Find the lines in the records below that contain "computed", and report each of them.

Records for this task:
*-*-*

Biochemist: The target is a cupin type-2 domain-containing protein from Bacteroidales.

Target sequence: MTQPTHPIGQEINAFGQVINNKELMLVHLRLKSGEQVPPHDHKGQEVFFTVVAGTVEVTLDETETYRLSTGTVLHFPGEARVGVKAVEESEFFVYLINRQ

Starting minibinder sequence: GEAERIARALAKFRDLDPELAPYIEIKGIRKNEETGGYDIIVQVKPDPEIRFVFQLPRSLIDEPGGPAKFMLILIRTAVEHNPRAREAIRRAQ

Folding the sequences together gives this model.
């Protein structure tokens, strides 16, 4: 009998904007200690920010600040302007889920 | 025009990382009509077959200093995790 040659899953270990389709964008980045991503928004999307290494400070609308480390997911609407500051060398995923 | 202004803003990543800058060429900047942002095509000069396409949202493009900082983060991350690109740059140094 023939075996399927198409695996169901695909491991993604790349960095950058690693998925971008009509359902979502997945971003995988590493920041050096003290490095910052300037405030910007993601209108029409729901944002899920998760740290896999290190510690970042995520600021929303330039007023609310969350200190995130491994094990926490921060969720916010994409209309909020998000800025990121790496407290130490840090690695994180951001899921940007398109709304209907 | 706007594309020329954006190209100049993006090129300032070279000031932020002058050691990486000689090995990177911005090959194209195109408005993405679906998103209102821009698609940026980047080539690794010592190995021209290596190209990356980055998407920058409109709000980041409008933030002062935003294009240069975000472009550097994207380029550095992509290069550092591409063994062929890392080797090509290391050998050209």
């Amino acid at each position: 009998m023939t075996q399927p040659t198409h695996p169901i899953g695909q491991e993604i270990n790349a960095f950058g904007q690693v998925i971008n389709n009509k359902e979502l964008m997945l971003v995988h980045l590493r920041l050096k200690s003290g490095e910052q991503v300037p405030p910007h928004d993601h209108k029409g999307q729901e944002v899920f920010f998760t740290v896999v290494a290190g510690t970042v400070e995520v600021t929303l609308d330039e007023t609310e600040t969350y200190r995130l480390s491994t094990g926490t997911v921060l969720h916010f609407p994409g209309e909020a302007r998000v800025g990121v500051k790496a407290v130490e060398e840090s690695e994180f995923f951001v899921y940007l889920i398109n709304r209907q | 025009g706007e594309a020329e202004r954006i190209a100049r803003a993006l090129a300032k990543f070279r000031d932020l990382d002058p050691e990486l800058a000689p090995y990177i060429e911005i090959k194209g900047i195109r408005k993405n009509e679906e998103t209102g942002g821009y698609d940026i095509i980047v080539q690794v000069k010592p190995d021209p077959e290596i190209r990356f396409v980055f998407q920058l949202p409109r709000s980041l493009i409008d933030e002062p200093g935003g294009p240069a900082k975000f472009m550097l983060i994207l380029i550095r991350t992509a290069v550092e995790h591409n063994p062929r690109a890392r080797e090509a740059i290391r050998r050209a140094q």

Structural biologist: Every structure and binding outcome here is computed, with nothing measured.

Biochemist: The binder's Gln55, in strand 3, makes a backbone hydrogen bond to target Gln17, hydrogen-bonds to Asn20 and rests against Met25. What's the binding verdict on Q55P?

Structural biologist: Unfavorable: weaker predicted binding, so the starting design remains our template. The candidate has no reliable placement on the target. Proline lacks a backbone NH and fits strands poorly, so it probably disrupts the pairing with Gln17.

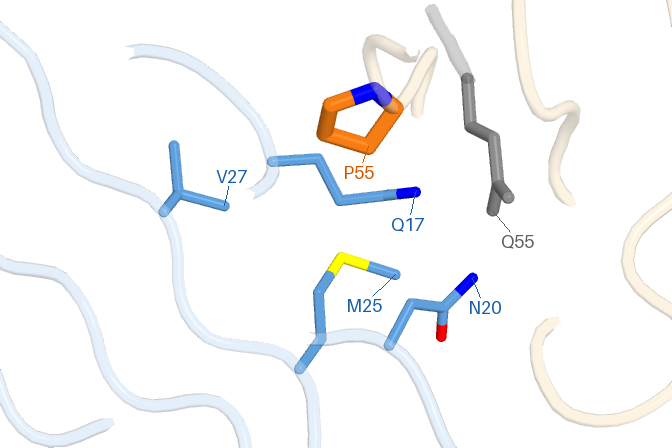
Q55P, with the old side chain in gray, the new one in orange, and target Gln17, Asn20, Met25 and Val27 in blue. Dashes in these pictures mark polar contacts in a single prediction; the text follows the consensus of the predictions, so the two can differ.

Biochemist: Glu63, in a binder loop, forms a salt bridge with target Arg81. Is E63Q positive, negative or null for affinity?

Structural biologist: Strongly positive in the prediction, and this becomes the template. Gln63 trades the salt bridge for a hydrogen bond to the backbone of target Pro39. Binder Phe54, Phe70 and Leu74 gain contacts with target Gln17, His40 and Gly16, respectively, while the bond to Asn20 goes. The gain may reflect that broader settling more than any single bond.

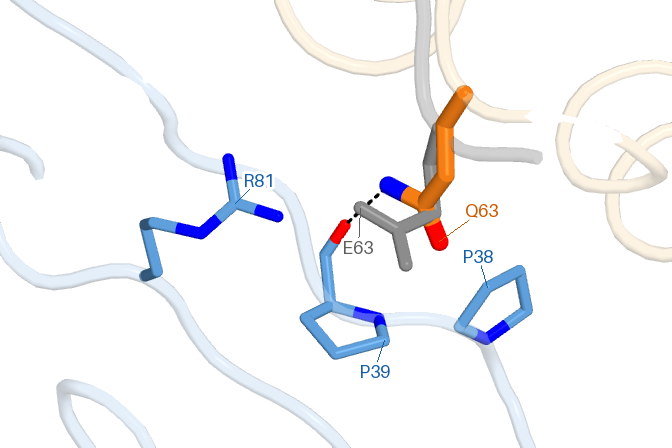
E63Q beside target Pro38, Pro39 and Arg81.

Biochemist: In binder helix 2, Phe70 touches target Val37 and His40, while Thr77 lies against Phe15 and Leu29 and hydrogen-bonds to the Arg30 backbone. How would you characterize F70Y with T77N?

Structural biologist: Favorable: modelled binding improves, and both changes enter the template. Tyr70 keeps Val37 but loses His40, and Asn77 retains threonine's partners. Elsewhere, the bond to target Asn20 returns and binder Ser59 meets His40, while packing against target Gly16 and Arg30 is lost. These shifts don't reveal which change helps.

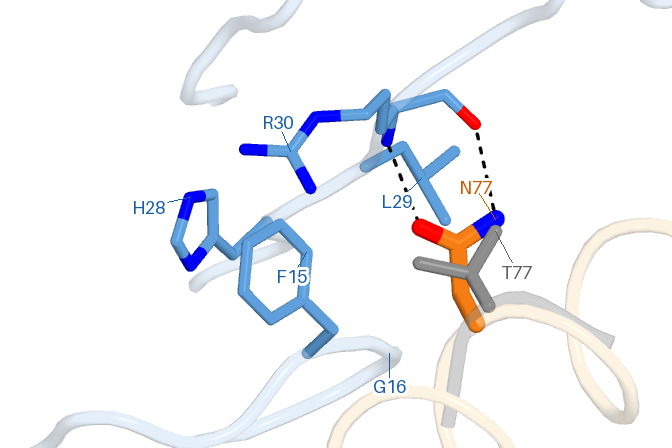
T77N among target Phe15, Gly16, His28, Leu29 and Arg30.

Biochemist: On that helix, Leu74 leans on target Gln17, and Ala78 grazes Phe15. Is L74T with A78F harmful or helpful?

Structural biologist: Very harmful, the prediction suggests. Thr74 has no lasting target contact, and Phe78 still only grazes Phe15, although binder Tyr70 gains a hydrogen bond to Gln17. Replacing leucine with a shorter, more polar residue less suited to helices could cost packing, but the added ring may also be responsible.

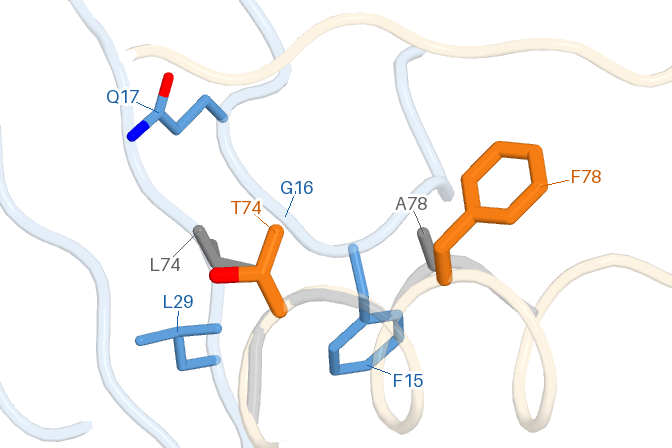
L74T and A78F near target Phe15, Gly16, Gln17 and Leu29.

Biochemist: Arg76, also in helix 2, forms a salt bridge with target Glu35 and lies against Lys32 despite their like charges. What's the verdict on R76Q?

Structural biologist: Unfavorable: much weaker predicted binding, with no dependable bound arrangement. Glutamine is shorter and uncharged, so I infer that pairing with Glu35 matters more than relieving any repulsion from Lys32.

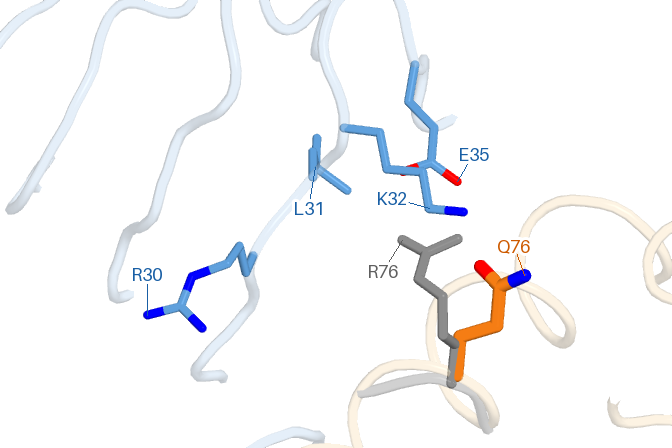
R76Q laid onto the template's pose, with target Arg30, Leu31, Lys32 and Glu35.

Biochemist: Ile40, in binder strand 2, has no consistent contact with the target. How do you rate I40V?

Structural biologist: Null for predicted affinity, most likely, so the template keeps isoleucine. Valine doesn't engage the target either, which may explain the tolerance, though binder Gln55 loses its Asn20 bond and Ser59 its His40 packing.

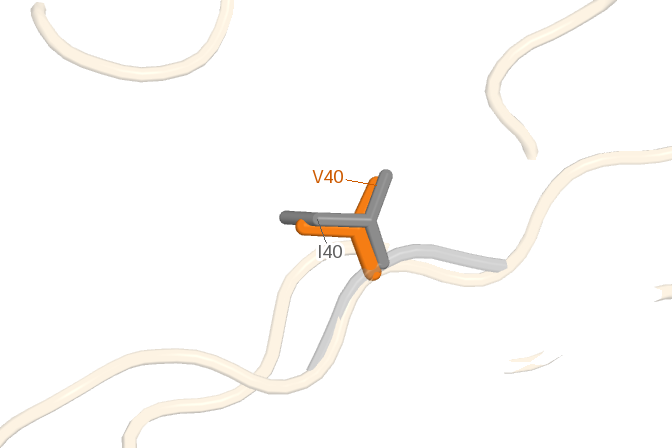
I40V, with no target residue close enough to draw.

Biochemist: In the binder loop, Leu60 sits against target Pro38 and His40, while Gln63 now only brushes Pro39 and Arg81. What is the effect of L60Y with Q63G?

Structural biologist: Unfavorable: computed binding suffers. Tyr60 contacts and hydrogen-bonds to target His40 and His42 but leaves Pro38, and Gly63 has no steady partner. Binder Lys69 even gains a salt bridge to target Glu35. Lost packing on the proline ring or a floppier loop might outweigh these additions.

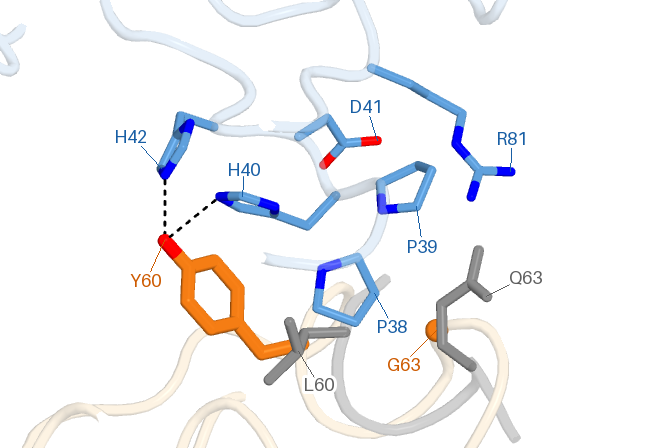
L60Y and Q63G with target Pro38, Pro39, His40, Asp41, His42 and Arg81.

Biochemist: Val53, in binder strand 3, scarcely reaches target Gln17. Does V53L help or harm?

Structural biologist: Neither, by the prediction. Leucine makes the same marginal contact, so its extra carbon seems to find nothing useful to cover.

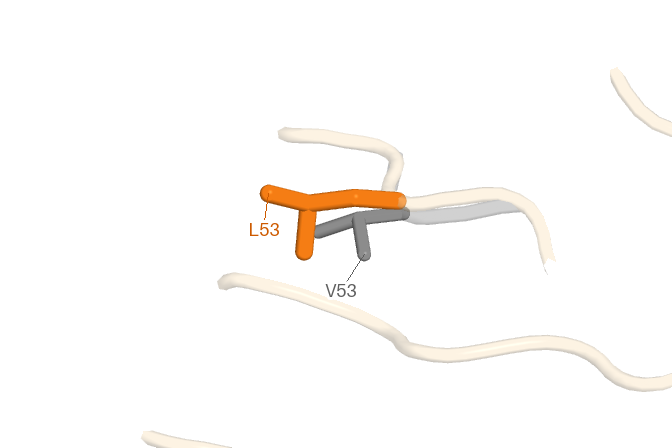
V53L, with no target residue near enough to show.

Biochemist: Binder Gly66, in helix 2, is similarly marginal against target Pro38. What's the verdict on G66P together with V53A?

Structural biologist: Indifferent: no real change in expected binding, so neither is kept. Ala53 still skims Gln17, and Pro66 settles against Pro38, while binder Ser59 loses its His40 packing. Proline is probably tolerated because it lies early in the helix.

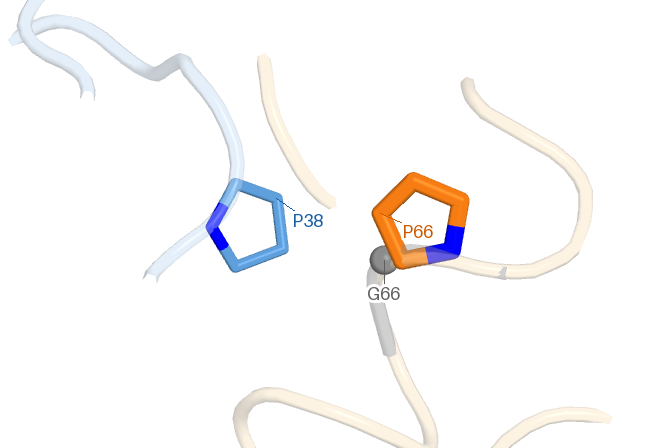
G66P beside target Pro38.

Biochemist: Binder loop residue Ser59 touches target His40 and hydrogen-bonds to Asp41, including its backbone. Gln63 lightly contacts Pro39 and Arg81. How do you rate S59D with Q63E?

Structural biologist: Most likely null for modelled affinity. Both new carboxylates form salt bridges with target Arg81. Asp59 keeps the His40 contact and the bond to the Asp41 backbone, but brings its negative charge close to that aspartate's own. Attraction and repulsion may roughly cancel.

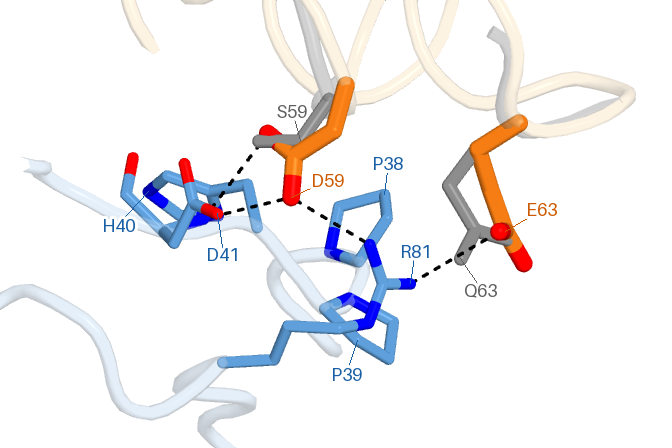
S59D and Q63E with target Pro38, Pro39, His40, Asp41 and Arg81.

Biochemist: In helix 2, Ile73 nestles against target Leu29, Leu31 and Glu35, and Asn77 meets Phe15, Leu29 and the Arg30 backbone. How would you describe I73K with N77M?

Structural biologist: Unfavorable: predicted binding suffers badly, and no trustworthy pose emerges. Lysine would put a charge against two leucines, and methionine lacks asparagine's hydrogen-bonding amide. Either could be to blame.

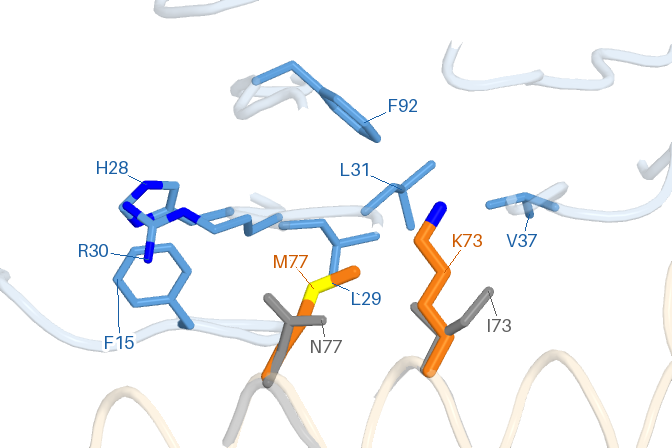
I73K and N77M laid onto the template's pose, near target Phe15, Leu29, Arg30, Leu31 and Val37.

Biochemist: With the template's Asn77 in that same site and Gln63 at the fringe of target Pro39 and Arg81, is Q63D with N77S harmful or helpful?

*-*-*

Task solution:
Structural biologist: Every structure and binding outcome here is computed, with nothing measured.
Structural biologist: Unfavorable: computed binding suffers. Tyr60 contacts and hydrogen-bonds to target His40 and His42 but leaves Pro38, and Gly63 has no steady partner. Binder Lys69 even gains a salt bridge to target Glu35. Lost packing on the proline ring or a floppier loop might outweigh these additions.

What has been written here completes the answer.